→ What to do:
Could you find each line of the data below that contains the word "binding" and copy those lines?

→ Exercise inputs:

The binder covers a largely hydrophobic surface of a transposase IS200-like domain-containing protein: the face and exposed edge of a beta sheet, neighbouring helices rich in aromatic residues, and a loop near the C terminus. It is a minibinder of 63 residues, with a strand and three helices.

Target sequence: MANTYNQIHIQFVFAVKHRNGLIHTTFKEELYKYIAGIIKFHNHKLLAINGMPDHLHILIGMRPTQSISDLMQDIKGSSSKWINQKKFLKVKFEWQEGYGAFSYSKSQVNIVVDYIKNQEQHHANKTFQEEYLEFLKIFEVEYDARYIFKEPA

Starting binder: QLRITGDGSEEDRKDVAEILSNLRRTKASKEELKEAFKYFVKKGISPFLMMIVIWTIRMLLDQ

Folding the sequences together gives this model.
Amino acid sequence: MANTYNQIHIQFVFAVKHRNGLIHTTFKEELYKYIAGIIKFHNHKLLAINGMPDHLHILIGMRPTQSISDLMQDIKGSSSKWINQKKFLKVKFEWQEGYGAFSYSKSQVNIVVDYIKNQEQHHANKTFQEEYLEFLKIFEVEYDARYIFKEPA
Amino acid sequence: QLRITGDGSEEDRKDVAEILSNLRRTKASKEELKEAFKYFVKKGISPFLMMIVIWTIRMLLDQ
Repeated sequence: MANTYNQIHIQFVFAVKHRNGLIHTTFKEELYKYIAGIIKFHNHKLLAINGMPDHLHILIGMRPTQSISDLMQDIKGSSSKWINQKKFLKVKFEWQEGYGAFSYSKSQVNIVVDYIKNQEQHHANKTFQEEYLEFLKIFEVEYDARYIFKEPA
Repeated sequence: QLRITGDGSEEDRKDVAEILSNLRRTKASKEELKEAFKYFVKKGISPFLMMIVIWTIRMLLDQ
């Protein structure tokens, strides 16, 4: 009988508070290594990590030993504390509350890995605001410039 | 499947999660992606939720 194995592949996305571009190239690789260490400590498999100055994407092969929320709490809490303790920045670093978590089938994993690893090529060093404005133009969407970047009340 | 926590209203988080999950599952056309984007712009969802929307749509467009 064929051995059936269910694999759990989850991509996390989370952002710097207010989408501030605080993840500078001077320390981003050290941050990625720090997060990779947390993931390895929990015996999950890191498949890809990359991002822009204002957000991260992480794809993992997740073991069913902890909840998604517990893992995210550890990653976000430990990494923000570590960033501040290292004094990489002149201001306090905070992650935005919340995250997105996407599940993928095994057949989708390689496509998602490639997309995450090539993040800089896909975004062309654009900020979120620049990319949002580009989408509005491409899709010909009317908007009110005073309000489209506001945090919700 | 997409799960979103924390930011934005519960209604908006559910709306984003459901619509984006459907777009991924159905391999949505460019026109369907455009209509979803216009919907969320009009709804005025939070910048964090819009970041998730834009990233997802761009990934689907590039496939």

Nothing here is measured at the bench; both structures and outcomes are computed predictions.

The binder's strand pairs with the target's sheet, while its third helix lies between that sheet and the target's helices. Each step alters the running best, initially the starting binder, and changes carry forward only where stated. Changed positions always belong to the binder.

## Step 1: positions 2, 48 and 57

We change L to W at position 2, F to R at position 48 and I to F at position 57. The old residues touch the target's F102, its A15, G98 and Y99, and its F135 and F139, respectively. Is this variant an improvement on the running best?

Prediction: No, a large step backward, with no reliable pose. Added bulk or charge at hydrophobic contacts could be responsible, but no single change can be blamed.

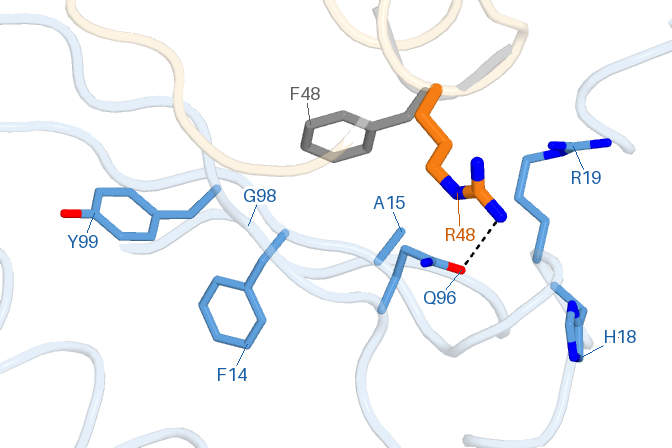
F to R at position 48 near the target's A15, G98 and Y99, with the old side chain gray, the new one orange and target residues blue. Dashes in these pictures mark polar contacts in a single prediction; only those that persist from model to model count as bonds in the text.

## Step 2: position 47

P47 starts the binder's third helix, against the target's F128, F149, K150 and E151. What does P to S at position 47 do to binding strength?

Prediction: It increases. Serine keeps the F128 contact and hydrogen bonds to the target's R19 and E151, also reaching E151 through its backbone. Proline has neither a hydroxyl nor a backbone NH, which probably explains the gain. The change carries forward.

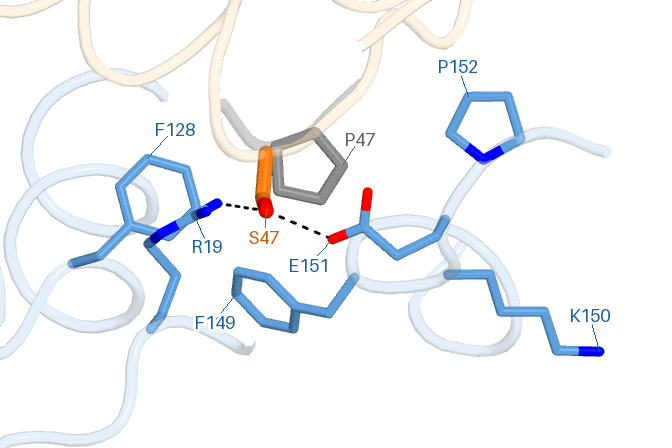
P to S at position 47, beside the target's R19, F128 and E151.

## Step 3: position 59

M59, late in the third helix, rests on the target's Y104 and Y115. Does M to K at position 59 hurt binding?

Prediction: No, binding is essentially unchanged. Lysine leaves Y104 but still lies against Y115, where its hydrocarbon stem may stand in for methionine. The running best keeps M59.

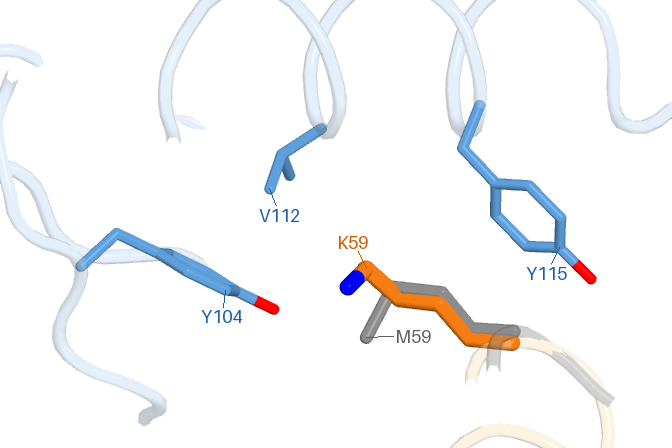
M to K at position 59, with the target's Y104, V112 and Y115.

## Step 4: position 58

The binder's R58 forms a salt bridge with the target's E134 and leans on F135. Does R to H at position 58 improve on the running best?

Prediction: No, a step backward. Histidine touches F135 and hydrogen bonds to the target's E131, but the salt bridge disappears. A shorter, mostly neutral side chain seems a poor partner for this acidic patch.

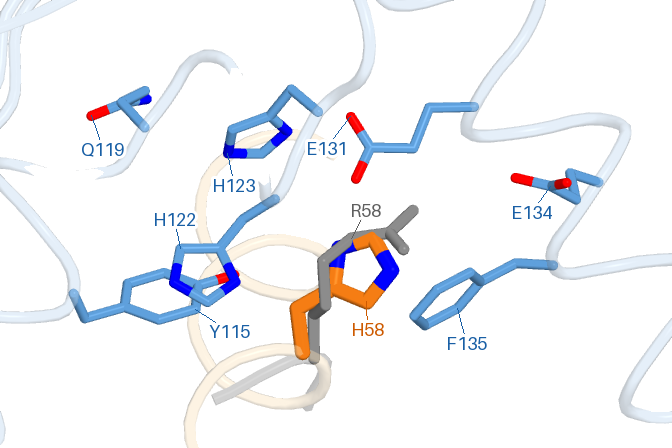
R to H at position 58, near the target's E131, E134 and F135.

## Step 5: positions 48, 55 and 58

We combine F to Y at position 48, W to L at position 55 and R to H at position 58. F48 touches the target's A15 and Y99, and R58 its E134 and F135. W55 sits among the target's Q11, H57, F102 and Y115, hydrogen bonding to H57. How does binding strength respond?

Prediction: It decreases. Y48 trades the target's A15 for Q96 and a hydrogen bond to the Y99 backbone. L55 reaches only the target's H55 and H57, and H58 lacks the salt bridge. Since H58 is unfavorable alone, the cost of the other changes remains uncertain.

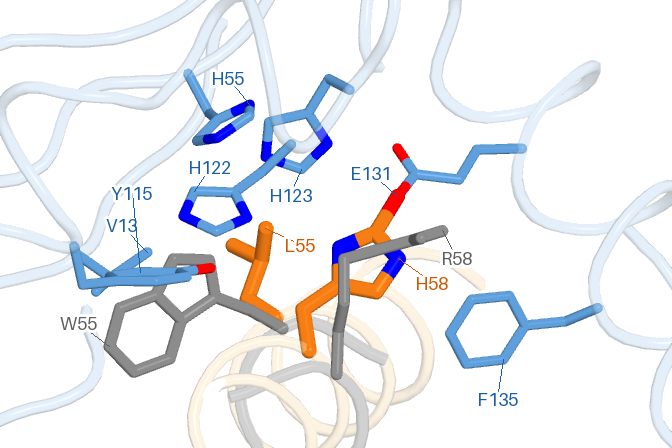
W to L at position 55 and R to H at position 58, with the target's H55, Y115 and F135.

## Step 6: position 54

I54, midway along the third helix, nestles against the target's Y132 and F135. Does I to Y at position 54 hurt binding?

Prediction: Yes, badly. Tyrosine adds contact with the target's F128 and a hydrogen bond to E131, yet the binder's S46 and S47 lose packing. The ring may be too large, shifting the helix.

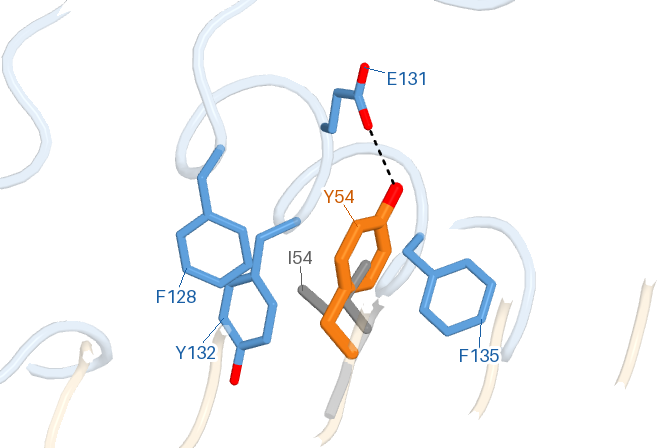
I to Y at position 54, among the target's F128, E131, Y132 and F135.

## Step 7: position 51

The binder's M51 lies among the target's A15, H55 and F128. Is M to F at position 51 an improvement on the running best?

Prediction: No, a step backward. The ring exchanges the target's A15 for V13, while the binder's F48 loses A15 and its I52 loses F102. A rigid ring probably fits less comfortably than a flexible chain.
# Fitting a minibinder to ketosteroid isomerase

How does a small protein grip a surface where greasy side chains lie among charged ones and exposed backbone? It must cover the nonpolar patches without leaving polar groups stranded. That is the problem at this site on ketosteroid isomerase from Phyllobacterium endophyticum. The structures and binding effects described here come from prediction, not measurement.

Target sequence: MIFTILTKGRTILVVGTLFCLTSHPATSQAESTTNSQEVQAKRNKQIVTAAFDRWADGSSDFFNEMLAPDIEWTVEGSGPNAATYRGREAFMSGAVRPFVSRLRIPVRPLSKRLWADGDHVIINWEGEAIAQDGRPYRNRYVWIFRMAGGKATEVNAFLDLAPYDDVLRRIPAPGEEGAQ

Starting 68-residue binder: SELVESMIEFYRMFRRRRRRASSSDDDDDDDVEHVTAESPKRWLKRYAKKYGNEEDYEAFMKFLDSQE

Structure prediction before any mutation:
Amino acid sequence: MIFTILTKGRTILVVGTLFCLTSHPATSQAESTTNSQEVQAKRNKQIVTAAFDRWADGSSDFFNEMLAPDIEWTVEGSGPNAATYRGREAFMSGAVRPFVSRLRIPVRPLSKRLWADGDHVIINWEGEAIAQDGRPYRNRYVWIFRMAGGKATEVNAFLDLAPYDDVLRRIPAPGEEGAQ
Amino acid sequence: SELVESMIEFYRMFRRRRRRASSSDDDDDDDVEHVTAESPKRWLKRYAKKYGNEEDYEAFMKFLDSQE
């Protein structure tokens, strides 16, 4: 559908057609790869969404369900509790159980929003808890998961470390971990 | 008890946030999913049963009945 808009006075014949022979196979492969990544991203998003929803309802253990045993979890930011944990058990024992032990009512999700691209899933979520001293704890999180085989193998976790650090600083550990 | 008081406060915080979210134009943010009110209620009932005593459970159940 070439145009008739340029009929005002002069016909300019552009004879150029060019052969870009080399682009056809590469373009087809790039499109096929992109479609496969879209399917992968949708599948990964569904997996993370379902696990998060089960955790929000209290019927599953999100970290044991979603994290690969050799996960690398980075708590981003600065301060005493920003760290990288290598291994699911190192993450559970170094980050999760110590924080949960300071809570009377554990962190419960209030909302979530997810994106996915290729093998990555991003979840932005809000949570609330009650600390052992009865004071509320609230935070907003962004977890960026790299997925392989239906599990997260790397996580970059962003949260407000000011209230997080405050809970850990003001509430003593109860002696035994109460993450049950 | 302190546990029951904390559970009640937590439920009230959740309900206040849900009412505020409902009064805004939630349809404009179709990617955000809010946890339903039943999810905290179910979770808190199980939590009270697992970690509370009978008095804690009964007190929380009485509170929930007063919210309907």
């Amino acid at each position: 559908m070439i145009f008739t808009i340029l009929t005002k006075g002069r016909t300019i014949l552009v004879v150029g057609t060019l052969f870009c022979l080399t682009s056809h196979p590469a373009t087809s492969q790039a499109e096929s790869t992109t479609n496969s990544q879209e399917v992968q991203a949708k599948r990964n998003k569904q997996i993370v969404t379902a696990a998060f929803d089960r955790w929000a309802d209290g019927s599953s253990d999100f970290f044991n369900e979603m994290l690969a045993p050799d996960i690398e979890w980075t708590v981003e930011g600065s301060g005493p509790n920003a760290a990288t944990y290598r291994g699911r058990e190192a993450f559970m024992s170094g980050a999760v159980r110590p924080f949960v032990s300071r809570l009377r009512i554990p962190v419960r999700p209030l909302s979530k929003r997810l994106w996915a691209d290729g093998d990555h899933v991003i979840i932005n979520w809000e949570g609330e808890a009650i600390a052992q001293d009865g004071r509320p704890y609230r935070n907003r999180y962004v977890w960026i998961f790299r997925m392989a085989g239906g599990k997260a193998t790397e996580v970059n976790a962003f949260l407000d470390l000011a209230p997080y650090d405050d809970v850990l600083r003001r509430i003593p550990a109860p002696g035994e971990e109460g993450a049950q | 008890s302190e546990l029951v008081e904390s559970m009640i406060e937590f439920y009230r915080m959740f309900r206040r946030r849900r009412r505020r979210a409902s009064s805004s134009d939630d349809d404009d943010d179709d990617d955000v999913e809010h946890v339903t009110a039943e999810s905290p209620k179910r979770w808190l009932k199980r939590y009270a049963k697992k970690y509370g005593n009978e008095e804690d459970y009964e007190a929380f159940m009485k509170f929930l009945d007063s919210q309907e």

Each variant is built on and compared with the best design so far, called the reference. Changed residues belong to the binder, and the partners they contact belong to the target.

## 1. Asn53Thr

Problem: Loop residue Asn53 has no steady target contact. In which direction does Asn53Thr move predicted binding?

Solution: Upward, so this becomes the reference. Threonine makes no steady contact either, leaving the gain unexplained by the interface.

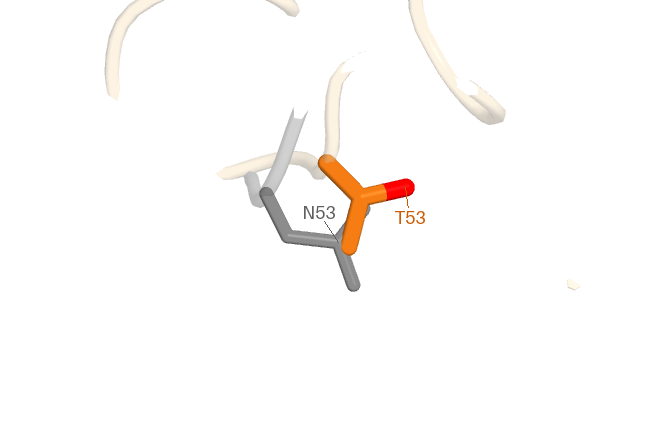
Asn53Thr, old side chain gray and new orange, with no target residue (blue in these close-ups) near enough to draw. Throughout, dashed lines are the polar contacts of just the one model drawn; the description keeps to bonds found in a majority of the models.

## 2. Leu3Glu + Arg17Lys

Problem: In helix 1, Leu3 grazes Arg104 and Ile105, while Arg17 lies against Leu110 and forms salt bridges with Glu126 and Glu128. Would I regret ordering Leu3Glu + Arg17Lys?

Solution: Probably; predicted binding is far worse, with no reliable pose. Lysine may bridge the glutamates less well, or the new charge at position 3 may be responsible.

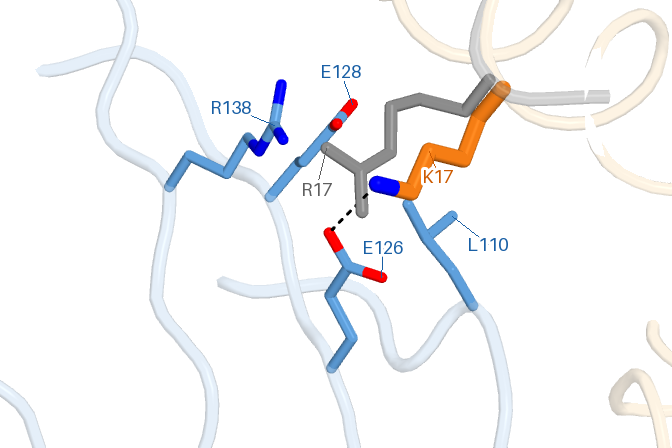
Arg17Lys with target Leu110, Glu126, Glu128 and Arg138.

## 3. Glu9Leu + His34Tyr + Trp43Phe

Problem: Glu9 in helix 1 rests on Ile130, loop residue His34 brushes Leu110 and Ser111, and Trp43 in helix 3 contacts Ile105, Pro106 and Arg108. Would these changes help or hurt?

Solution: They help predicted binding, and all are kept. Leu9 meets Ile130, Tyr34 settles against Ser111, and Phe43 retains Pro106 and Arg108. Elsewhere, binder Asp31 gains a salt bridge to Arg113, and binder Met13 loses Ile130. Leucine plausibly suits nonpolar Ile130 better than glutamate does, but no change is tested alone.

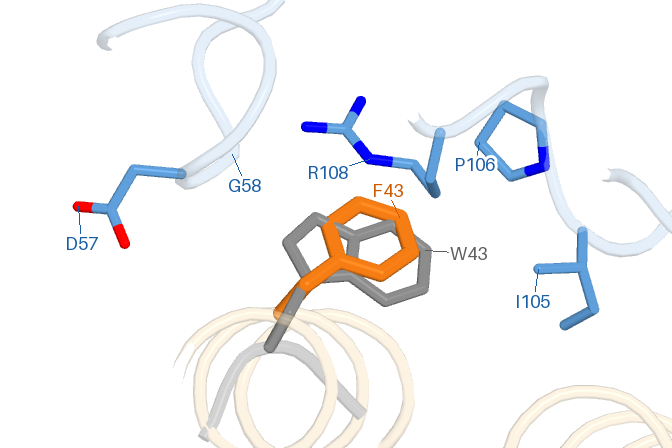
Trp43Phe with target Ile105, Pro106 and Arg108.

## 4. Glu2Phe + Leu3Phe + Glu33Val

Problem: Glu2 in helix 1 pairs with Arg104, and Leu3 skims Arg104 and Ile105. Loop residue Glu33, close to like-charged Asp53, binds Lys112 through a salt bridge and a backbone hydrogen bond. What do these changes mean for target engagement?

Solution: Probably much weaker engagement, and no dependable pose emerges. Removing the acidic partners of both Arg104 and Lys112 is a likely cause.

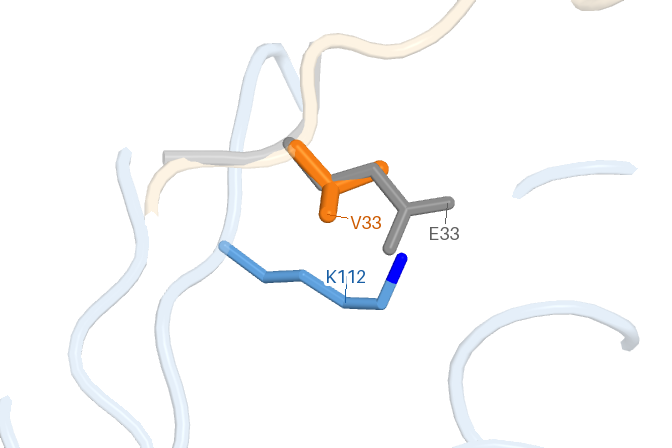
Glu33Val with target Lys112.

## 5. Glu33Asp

→ Exercise output:
P47 starts the binder's third helix, against the target's F128, F149, K150 and E151. What does P to S at position 47 do to binding strength?
M59, late in the third helix, rests on the target's Y104 and Y115. Does M to K at position 59 hurt binding?
Prediction: No, binding is essentially unchanged. Lysine leaves Y104 but still lies against Y115, where its hydrocarbon stem may stand in for methionine. The running best keeps M59.
We combine F to Y at position 48, W to L at position 55 and R to H at position 58. F48 touches the target's A15 and Y99, and R58 its E134 and F135. W55 sits among the target's Q11, H57, F102 and Y115, hydrogen bonding to H57. How does binding strength respond?
I54, midway along the third helix, nestles against the target's Y132 and F135. Does I to Y at position 54 hurt binding?
How does a small protein grip a surface where greasy side chains lie among charged ones and exposed backbone? It must cover the nonpolar patches without leaving polar groups stranded. That is the problem at this site on ketosteroid isomerase from Phyllobacterium endophyticum. The structures and binding effects described here come from prediction, not measurement.
Problem: Loop residue Asn53 has no steady target contact. In which direction does Asn53Thr move predicted binding?
Solution: Probably; predicted binding is far worse, with no reliable pose. Lysine may bridge the glutamates less well, or the new charge at position 3 may be responsible.
Solution: They help predicted binding, and all are kept. Leu9 meets Ile130, Tyr34 settles against Ser111, and Phe43 retains Pro106 and Arg108. Elsewhere, binder Asp31 gains a salt bridge to Arg113, and binder Met13 loses Ile130. Leucine plausibly suits nonpolar Ile130 better than glutamate does, but no change is tested alone.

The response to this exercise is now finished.